01  A major 2013 donation of 2,000 Annie Leibovitz prints to a Canadian museum has not been exhibited after a government body denied certification of their cultural significance.
(via CBC News)
Valued at $20 million Canadian, the pieces were donated to the Art Gallery of Nova Scotia four years ago by the Mintz family—just two days after they were purchased for $4.75 million US from Leibovitz herself. But the gift raised a number of red flags. By law, all donated art is reviewed by a Canadian board to determine if the works are of “outstanding significance” and “national importance.” Pieces that meet those requirements are then assessed for their value, which can result in a tax break for donors. Had a deduction been granted for the Leibovitz collection, it would have resulted in a tax windfall more than double the price originally paid for the pieces. The board originally rejected the collection’s significance entirely, later certifying 762 pieces at a value of $1.6 million. Now, a fourth and final application is before the board. But its refusal to certify the entire collection has prevented Leibovitz, who still holds the copyrights to the works, from being paid in full—under the terms of her deal with the Mintz family, the photographer was to be paid half of the $4.75 million upfront, with the other half coming after the expected tax deduction.

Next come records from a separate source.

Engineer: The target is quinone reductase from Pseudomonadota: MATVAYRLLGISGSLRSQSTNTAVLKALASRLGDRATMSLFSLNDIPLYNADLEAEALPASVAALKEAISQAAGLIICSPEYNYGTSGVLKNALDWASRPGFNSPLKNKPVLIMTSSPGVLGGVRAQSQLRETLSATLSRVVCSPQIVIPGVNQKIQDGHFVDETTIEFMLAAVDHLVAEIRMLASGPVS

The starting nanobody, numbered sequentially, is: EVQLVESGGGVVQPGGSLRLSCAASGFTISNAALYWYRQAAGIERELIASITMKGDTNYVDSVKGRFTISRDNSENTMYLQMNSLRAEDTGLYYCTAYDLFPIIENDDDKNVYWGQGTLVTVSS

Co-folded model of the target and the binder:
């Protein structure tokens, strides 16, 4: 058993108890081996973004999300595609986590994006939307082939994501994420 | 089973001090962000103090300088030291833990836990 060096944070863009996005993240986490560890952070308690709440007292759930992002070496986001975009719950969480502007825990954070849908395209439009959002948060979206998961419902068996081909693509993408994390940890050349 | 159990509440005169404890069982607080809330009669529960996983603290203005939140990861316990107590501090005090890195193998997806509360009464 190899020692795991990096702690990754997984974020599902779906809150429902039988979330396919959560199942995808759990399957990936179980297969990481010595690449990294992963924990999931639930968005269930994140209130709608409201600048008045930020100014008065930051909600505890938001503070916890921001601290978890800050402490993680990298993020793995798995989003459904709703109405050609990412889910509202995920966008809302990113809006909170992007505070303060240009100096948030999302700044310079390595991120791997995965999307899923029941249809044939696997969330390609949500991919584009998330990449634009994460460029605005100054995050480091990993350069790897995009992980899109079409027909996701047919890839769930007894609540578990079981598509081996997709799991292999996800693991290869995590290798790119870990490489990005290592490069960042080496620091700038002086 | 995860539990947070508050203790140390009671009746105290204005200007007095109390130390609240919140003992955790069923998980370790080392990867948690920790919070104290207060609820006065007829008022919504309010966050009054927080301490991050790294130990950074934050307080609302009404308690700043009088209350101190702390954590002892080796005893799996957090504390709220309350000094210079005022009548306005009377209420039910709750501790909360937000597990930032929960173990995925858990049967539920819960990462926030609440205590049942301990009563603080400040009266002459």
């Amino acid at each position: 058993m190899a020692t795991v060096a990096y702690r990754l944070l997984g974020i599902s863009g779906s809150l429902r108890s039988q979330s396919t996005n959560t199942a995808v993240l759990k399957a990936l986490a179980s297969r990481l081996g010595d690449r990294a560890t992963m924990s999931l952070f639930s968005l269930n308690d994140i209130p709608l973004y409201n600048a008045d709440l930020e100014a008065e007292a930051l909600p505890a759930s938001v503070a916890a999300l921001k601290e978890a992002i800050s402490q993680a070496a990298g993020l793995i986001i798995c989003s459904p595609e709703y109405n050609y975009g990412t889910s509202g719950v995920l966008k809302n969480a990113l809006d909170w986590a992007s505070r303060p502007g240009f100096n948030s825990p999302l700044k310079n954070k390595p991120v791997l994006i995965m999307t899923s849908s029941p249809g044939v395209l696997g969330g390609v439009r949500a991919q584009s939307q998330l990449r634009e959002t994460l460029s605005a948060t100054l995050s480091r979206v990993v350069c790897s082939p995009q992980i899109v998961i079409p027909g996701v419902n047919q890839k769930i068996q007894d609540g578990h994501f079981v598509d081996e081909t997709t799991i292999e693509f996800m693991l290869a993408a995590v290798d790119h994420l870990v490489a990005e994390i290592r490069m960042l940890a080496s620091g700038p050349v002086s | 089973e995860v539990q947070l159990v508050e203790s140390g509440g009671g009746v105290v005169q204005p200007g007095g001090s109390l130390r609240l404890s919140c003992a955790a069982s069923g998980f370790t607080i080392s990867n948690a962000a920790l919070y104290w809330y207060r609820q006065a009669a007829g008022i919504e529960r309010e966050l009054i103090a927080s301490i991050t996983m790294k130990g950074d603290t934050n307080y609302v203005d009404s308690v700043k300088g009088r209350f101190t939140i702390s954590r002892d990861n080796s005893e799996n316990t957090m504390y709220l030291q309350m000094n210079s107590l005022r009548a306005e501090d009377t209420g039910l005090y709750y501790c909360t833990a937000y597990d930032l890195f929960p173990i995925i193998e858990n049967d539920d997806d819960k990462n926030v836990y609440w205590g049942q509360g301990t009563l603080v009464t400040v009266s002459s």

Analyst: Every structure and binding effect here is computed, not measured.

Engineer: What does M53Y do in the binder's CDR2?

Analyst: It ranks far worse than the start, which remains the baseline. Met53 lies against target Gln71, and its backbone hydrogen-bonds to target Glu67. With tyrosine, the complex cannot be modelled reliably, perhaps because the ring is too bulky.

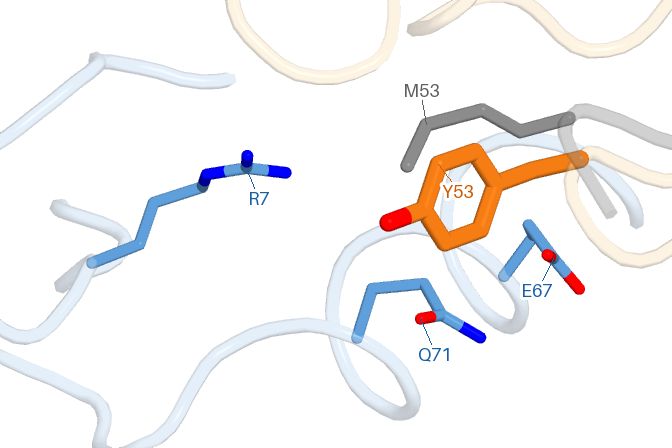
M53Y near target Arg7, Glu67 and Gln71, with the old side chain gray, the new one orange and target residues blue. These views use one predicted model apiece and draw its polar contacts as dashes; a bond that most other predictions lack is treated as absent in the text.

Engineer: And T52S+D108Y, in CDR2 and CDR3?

02  After alleging the Russian fashion designer Vika Gazinskaya ripped off one of his pieces for a line of dresses featured in Vogue, artist Brad Troemel was sent a cease and desist letter.
(via Instagram)
As is typical for these kinds of cases, the plagiarism allegations were first made on social media after Troemel posted a side-by-side comparison of his own work and the Gazinskaya-designed dress on Sunday. Both are grids containing a mix of multicolored squares and written letters and numbers, similarities Gazinskaya chalked up to “inspiration.” In a subsequent post, Troemel rejected the characterization, asserting that if that were the case, Gazinskaya “would’ve mentioned me as an inspiration when asked what influenced [the] line in Vogue.” On Monday, Troemel posted an image of a cease and desist letter from a lawyer representing Gazinskaya. The letter claimed that Troemel was “disparaging” Gazinskaya on social media “with false claims of ‘theft’ regarding [her] decision to use the idea of multicolored blocks and letters.” Troemel has consulted a lawyer and is considering pursuing future litigation of his own.

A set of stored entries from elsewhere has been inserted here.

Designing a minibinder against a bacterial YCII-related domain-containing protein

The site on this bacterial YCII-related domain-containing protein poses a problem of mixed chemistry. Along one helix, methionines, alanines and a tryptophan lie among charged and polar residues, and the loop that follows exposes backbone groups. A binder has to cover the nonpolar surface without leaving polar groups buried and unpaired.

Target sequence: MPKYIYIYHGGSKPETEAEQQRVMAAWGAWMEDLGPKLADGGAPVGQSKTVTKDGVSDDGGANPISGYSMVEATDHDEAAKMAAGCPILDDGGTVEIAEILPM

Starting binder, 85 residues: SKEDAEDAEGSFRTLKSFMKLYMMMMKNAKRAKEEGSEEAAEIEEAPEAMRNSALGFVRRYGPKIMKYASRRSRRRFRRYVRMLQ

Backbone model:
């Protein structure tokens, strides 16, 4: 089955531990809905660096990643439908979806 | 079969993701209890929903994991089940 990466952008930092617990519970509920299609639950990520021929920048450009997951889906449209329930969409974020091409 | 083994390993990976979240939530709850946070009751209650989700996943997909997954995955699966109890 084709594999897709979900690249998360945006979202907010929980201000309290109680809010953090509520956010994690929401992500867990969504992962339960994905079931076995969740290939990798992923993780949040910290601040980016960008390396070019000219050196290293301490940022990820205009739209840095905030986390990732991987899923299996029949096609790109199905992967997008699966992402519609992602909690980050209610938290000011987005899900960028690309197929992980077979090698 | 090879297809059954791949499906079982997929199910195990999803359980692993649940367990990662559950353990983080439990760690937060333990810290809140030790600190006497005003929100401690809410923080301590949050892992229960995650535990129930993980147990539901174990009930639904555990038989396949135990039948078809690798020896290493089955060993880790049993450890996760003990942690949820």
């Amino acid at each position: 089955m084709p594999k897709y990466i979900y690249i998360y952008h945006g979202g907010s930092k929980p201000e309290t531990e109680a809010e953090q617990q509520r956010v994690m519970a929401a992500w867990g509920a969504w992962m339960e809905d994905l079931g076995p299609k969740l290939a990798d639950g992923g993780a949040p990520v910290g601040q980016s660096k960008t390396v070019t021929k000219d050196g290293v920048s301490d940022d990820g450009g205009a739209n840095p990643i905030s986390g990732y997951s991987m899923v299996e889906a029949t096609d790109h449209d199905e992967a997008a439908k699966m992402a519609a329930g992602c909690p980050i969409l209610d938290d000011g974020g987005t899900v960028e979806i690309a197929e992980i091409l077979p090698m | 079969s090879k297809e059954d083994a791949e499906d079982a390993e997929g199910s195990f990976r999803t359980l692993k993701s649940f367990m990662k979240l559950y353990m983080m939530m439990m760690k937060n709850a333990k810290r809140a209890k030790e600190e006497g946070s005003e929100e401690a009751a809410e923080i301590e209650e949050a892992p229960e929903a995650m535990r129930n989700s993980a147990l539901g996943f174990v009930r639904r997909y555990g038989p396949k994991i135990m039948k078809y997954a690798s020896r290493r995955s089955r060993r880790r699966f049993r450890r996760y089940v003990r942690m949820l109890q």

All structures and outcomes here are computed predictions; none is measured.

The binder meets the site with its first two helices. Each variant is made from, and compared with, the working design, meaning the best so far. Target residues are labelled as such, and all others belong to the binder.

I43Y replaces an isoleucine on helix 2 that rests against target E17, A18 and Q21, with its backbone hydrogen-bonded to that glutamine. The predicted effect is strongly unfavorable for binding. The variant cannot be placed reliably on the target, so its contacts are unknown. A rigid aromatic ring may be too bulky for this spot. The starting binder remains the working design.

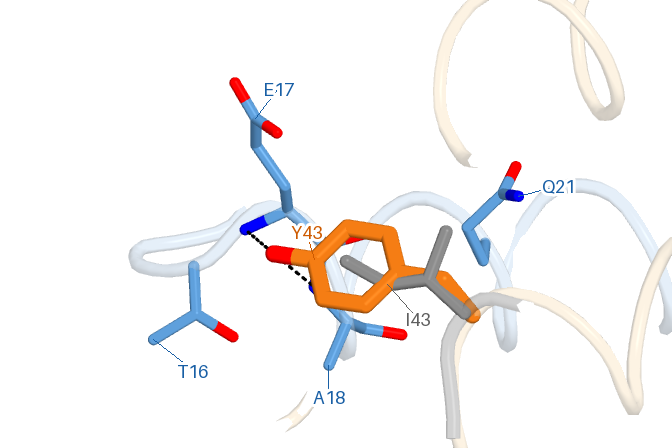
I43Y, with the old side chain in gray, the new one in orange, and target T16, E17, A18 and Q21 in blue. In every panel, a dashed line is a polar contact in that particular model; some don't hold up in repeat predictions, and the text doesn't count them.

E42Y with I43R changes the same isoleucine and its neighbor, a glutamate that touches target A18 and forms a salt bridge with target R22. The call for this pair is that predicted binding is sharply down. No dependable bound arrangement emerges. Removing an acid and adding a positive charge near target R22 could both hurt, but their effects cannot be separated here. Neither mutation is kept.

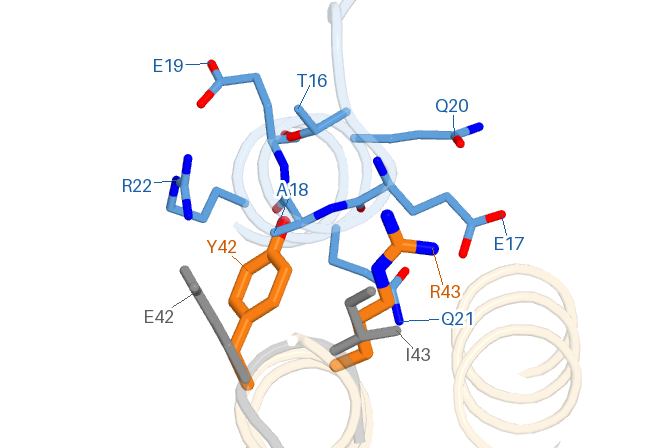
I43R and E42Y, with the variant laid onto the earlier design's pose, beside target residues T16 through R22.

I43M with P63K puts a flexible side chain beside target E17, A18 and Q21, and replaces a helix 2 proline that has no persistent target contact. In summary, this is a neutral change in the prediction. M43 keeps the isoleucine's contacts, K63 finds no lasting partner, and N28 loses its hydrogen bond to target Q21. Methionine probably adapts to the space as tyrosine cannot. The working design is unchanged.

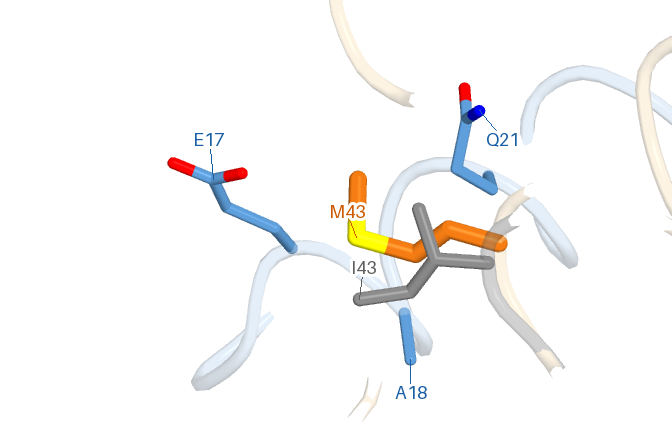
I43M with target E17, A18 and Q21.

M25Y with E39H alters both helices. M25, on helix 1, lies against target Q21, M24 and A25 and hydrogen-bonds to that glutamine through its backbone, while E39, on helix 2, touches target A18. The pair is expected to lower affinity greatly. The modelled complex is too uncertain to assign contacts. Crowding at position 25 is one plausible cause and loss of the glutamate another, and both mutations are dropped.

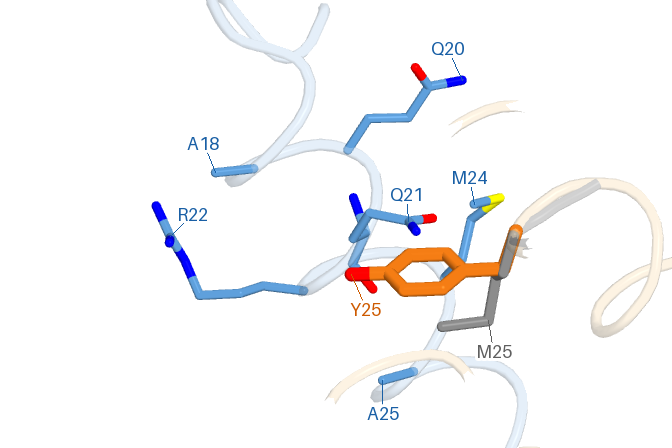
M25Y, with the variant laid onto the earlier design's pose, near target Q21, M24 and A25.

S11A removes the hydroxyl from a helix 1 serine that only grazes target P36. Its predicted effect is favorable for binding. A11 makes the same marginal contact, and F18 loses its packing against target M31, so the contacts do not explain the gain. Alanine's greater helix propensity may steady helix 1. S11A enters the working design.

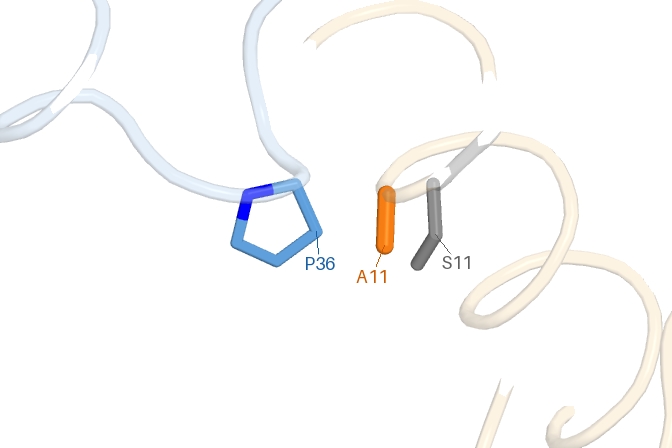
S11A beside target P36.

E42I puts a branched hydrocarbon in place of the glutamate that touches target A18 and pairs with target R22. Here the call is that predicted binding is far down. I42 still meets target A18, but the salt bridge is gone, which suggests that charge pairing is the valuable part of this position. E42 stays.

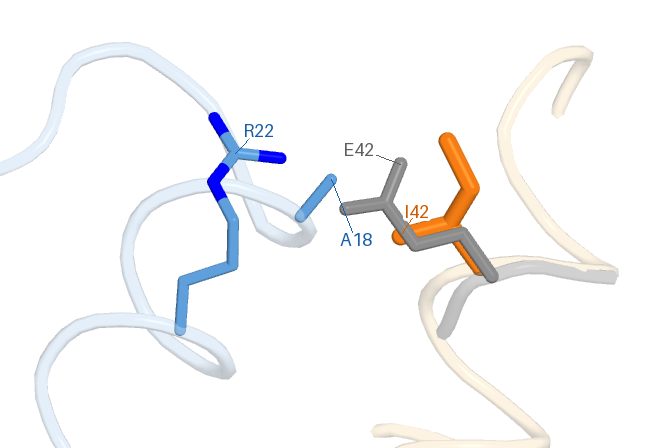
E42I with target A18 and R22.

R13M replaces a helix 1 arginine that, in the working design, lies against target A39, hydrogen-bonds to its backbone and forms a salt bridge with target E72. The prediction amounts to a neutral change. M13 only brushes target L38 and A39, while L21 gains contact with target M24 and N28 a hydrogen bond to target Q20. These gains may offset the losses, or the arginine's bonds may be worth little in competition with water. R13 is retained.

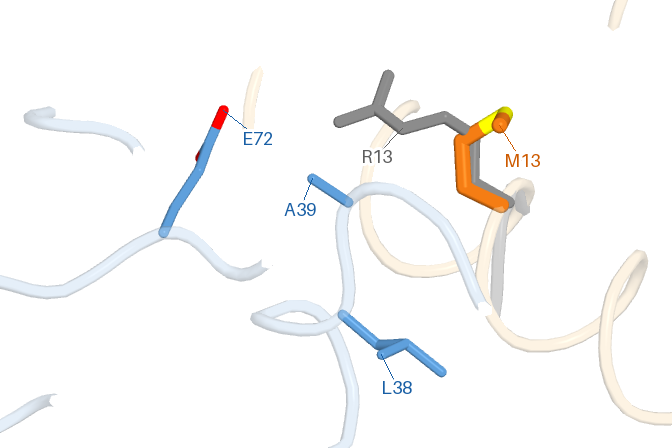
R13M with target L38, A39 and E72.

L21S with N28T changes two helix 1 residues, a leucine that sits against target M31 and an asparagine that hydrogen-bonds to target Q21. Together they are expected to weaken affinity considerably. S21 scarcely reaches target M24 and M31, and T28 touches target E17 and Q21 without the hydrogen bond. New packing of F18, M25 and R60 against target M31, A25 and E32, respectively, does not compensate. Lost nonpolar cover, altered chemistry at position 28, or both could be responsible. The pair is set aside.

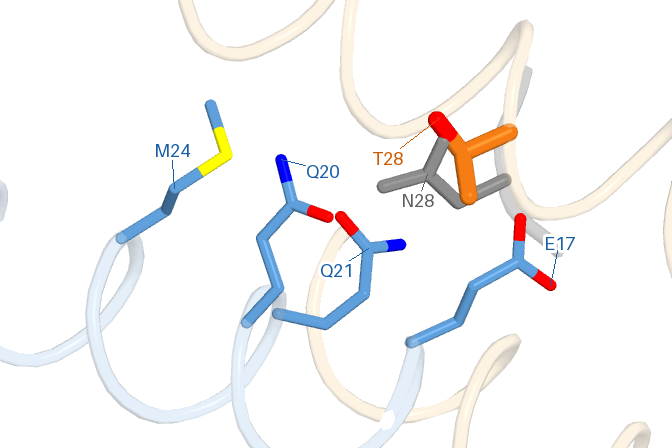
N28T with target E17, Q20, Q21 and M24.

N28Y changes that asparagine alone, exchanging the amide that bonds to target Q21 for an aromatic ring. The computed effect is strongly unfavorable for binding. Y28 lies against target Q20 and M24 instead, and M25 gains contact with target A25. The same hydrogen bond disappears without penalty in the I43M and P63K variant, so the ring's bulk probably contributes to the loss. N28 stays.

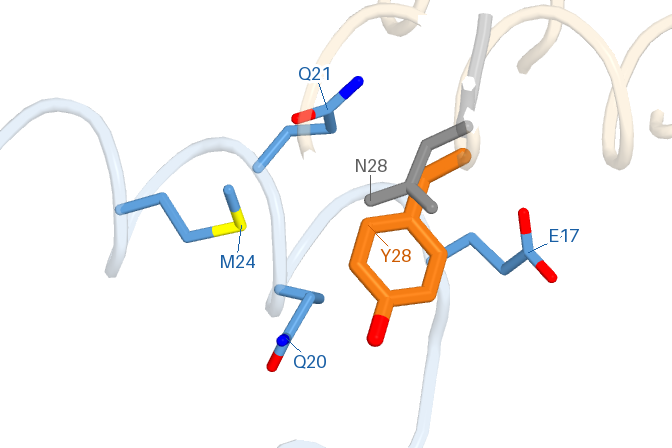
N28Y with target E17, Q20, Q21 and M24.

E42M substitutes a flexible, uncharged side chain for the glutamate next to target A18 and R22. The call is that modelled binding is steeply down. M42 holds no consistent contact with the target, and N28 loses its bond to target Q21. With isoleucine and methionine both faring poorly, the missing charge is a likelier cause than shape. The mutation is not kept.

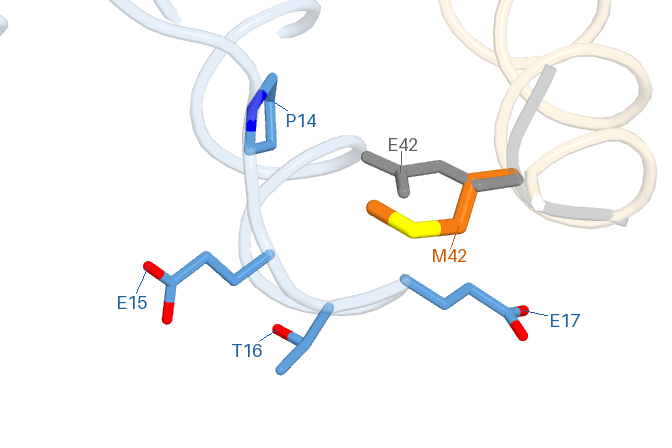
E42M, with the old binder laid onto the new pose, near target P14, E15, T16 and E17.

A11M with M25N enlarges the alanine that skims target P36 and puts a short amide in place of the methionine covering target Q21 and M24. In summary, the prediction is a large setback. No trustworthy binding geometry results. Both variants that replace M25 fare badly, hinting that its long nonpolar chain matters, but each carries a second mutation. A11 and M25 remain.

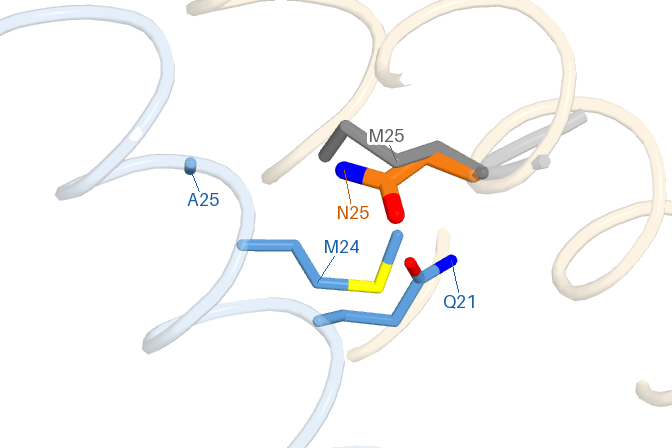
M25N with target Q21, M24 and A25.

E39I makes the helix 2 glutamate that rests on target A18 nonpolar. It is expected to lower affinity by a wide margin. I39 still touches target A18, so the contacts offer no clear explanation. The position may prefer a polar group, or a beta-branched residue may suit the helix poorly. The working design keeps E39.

03  Ai Weiwei condemned the Chinese government for barring Nobel Laureate Liu Xiaobo, who died on Thursday, from travelling for medical care.
(via The Guardian)
Prior to Liu’s death, Ai told the British newspaper The Guardian that Beijing’s stance was unconscionable. “He should not have been sentenced,” Ai said. “He should be completely out of jail, released without any conditions. He should be a free man, then he should make a free judgment about where to stay and where to get medical care, and who he wants to be associated with.” The Nobel Laureate, who was jailed for his pro-democracy activities, was diagnosed with late-stage liver cancer in June and died in Shenyang, in northeastern China, Thursday. Two doctors from the U.S. and Germany had visited him in a Chinese hospital and declared he could travel for treatment to either of their hospitals, contradicting claims by Chinese doctors that his condition left him unfit to move. Ai added that Western governments who claimed to stand for human rights were sacrificing activists like Liu in favor of pursuing their business interests. “Each of those deals sacrifices someone like [Liu]. So don’t pretend, when Liu Xiaobo is dying, or Liu Xiaobo [is in] such difficult circumstances, don’t pretend anybody is innocent,” Ai said.  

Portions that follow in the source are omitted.